Hybrid Mechanistic & Data-driven Modelling

In mathematical modelling it has always been common practise to construct constitutive laws, e.g., the driving force of a dynamical system

\dot{x} = f(x)

by choosing a (well-motivated) functional form $f(x) = F(\theta, x)$ with free parameters $\theta$ and fit these parameters to theoretical predictions and/or experimental observations. With the explosion of machine learning it has now become easy to fit general functions $f$ with even $O(100k)$ or more parameters. A common situation is that $x \in \mathbb{R}^d$ with $d$ large, and where $f$ may be fitted to a high fidelity model $\tilde{f}$ which is very costly to evaluate. In this setting, the problem of fitting $f \approx \tilde{f}$ becomes a classical high-dimensional approximation problem. Coarse-graining may simply mean reducing the computational cost, or more ambitiously one may seek to reduce the dimensionality of the system.

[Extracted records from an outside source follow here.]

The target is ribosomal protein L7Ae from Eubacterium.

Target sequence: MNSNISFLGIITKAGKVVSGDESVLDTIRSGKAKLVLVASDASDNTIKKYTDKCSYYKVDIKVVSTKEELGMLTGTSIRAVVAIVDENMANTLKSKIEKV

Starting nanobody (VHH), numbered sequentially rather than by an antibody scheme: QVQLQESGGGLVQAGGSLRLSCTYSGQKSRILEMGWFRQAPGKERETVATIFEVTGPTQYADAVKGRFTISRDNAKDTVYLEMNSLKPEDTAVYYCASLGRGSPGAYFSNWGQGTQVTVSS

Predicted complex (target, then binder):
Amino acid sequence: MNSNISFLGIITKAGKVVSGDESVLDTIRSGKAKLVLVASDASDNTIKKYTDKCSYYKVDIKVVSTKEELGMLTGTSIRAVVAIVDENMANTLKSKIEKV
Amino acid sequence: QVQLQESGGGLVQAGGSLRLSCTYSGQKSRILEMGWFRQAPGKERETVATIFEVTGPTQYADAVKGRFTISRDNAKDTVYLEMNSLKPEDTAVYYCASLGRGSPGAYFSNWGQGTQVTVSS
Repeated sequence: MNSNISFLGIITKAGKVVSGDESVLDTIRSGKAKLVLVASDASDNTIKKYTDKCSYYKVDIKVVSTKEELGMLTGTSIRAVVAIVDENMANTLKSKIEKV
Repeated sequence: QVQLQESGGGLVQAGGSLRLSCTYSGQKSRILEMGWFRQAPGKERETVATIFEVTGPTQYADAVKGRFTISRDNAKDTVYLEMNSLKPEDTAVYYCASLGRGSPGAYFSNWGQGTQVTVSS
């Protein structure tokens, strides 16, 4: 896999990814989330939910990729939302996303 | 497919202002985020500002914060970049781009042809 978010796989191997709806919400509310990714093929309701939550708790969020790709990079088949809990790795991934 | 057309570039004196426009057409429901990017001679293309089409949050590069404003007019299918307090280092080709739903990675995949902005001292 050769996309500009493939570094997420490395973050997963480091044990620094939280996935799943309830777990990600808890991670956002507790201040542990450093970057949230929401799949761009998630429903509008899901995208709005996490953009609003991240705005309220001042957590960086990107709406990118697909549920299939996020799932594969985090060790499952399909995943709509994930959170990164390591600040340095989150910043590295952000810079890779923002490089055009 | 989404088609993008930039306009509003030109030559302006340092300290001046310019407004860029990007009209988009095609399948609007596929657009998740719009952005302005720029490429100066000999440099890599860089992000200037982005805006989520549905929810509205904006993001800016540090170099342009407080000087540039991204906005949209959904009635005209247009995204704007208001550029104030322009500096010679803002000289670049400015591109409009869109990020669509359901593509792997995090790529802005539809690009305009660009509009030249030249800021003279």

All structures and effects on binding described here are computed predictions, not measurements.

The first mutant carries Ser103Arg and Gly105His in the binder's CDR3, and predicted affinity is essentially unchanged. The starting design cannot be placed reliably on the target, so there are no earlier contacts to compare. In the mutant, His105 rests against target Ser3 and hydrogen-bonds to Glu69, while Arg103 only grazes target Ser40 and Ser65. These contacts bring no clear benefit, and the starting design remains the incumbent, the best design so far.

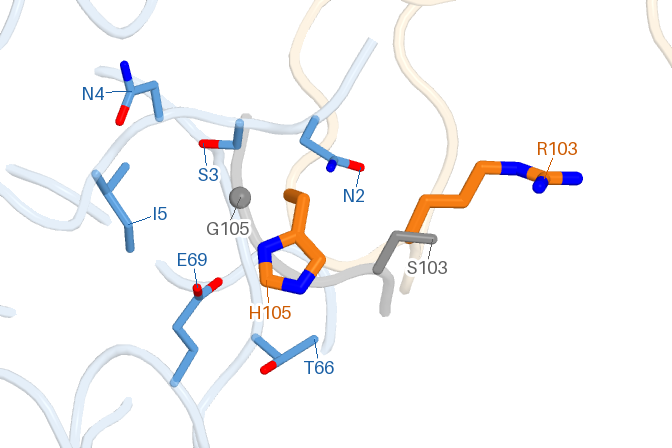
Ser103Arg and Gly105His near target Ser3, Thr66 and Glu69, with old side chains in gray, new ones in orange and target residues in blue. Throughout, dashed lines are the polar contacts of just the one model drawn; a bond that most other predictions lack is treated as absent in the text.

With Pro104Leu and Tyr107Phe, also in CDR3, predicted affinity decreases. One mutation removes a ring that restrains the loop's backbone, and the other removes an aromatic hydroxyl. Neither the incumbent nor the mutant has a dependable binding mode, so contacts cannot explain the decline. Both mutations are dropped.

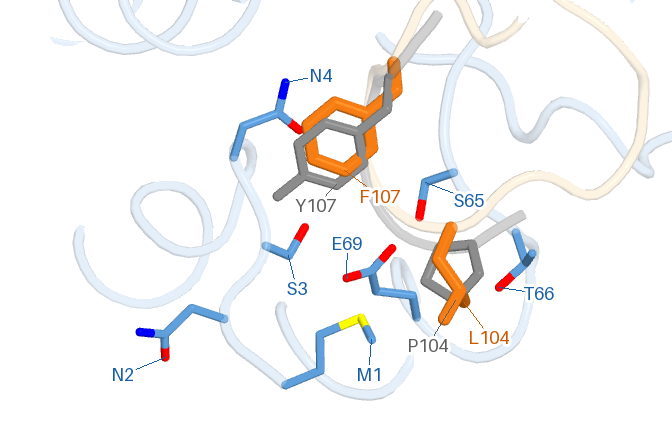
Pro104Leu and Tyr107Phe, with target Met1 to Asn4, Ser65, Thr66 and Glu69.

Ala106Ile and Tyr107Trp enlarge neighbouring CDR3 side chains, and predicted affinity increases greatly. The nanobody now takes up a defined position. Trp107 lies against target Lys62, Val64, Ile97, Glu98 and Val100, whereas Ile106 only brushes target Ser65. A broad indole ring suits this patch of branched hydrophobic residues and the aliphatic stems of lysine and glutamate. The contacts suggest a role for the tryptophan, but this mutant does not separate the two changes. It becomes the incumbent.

Learning the ab initio potential energy landscape

The context in which these kinds of questions interest me is that we are given an electronic structure model for a potential energy surface,

E^{\rm QM}\Big( \{ {\bf r}_j \}_{j = 1}^J \Big) = \mathcal{F}\Big( \{ {\bf r}_{j} \}_{j = 1}^J ; \{ \epsilon_i \}_i, \{ \psi_i \}_i \Big)

where the evaluation of $E^{\rm QM}$ involves the solution of a large-scale nonlinear eigenvalue problem for the energy levels $\epsilon_i$ occupied by the electrons $\psi_i$ with at least $O(J^3)$ scaling cost, but depending on the level of theory, it could be even higher up to exponential scaling for the full Schrödinger equation.

There has been tremendous progress in the computational physics and chemistry community in developing machine learning models, usually based on GP regression or ANNs, though even classical polynomials provide excellent models: MTPs or ACE. The overarching strategy (with some variations) is to first write a model PES as

E\Big( \{ {\bf r}\_j \}_{j = 1}^J \Big) = \sum_{i = 1}^J V\Big( \{ {\bf r}_j - {\bf r}_i \}_{j \neq i} \Big)

where $V = V( \{ {\bf r}_{ij} \} )$ is a site energy potential that must be invariant under isometries and permutations of like atoms. There are several challenges that make the modelling of $V$ a rich mathematical problem, ranging from the analysis of the quantum PES, to the optimal exploitation of symmetries in approximation and regression schemes and finally the fact that the data from which the potentials are fitted is always incomplete which makes this a difficult inverse problem (even in the absence of noise).

Some concrete topics that interest me at the moment:

Construction of an efficient symmetric polynomial basis (incorporating permutation and isometry invariance), and its sparsification; (approximation theory, optimisation, HPC) [84], [82]
Construction and analysis of symmetric feature maps e.g. for ANNs [85]
Approximation theory for high-dimensional symmetric functions. (Numerical analysis, approximation theory) (in preparation)
Rigorous as well as experimental justification of the spatial decomposition of the PES into site energies; (Applied analysis, electronic structure theory) [80], [56], [58]
More generally finding low-rank features in the quantum PES that can be exploited in the approximation theory; (Applied analysis, electronic structure theory)
Study of the associated inverse problem: the site energy $V$ is not a physical quantity but can only be fitted from global observations $E^{\rm QM} \approx E$ . This makes fitting the parameters for $V$ an inverse problem and it is unclear whether it is well-posed. (Applied analysis, inverse problems)
Regularisation of the inverse problem, especially when the data does not fully cover the configuration space. (Numerical analysis, inverse problems) [82]
Error propagation: how do approximation errors in the approximate PES $E$ propagate into errors in material or molecular properties, i.e., errors in quantities of interest? (Numerical analysis) (in prep.)